From the line with "## Mutant 5: Arg50Leu and Phe52Asn" to the line with "Binder Arg50 spans", retype every line exactly, including those two, and leave out the rest of the data below.

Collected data
..........

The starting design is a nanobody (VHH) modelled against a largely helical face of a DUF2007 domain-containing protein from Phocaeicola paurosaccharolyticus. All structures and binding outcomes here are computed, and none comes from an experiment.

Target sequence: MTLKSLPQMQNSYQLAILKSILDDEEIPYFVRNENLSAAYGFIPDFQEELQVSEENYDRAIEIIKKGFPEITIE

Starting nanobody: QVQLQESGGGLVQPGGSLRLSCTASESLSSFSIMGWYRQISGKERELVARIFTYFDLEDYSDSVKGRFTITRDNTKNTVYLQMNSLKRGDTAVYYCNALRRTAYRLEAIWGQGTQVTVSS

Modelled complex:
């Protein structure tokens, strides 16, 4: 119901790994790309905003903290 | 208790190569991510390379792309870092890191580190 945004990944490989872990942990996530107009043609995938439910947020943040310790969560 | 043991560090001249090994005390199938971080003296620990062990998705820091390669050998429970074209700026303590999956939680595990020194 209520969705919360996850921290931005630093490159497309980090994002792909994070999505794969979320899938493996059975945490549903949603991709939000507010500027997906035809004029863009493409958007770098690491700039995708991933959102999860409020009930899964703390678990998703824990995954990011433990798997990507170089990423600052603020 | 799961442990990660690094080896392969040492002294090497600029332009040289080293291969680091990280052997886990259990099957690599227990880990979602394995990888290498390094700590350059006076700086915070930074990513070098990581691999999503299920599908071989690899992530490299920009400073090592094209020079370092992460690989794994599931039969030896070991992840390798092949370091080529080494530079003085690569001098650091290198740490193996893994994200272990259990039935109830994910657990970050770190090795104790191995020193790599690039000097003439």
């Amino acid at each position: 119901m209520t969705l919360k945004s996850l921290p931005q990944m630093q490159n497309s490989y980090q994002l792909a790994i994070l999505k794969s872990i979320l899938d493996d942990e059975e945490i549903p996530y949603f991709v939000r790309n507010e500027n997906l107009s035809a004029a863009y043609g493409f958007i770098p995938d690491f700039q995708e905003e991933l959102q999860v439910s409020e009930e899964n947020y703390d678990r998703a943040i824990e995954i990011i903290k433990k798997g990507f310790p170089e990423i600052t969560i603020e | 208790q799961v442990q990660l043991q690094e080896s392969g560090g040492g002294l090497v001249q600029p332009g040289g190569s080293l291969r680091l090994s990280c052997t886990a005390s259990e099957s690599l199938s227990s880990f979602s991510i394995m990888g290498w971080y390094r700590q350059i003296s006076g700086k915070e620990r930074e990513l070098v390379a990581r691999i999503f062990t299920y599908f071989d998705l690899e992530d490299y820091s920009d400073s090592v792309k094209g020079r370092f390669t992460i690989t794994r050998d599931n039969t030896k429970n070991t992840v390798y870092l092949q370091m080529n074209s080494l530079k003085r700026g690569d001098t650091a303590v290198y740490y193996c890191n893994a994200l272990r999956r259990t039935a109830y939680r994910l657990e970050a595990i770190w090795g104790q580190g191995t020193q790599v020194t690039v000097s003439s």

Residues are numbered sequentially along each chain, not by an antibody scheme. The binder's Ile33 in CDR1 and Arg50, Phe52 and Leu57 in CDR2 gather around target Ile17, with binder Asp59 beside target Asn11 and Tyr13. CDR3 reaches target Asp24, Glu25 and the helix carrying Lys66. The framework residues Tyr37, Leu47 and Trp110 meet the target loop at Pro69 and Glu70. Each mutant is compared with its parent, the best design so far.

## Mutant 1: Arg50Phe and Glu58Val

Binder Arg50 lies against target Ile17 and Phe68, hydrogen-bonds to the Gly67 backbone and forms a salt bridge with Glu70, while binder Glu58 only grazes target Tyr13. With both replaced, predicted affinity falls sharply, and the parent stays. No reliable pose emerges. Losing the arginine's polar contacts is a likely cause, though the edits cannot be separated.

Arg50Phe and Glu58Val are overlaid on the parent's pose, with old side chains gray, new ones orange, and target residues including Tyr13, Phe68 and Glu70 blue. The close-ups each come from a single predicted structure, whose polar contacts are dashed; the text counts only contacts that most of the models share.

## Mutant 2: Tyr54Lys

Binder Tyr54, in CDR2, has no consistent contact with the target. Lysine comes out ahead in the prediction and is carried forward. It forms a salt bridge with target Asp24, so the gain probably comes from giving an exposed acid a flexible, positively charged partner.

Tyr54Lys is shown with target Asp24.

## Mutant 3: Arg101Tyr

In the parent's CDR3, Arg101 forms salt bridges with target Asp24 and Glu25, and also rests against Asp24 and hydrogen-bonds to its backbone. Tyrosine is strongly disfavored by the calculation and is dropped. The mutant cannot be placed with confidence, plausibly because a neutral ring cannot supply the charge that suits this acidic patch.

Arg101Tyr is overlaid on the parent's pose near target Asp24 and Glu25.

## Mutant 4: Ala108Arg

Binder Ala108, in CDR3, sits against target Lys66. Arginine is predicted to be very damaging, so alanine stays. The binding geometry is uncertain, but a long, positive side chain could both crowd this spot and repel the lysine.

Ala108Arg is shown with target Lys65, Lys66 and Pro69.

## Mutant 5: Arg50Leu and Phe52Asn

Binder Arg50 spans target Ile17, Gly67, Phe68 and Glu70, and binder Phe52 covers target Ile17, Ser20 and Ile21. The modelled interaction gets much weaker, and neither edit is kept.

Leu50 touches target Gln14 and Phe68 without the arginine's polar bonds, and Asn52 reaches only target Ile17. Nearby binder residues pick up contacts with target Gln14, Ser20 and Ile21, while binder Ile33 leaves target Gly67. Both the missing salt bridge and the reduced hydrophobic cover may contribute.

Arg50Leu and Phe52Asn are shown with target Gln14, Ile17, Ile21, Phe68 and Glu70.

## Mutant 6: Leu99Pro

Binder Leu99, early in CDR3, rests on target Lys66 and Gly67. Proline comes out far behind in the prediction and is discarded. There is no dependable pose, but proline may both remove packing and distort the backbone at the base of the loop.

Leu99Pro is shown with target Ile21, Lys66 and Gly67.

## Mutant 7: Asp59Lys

..........

> **ANSWER SECTION**:
## Mutant 5: Arg50Leu and Phe52Asn

Binder Arg50 spans target Ile17, Gly67, Phe68 and Glu70, and binder Phe52 covers target Ile17, Ser20 and Ile21. The modelled interaction gets much weaker, and neither edit is kept.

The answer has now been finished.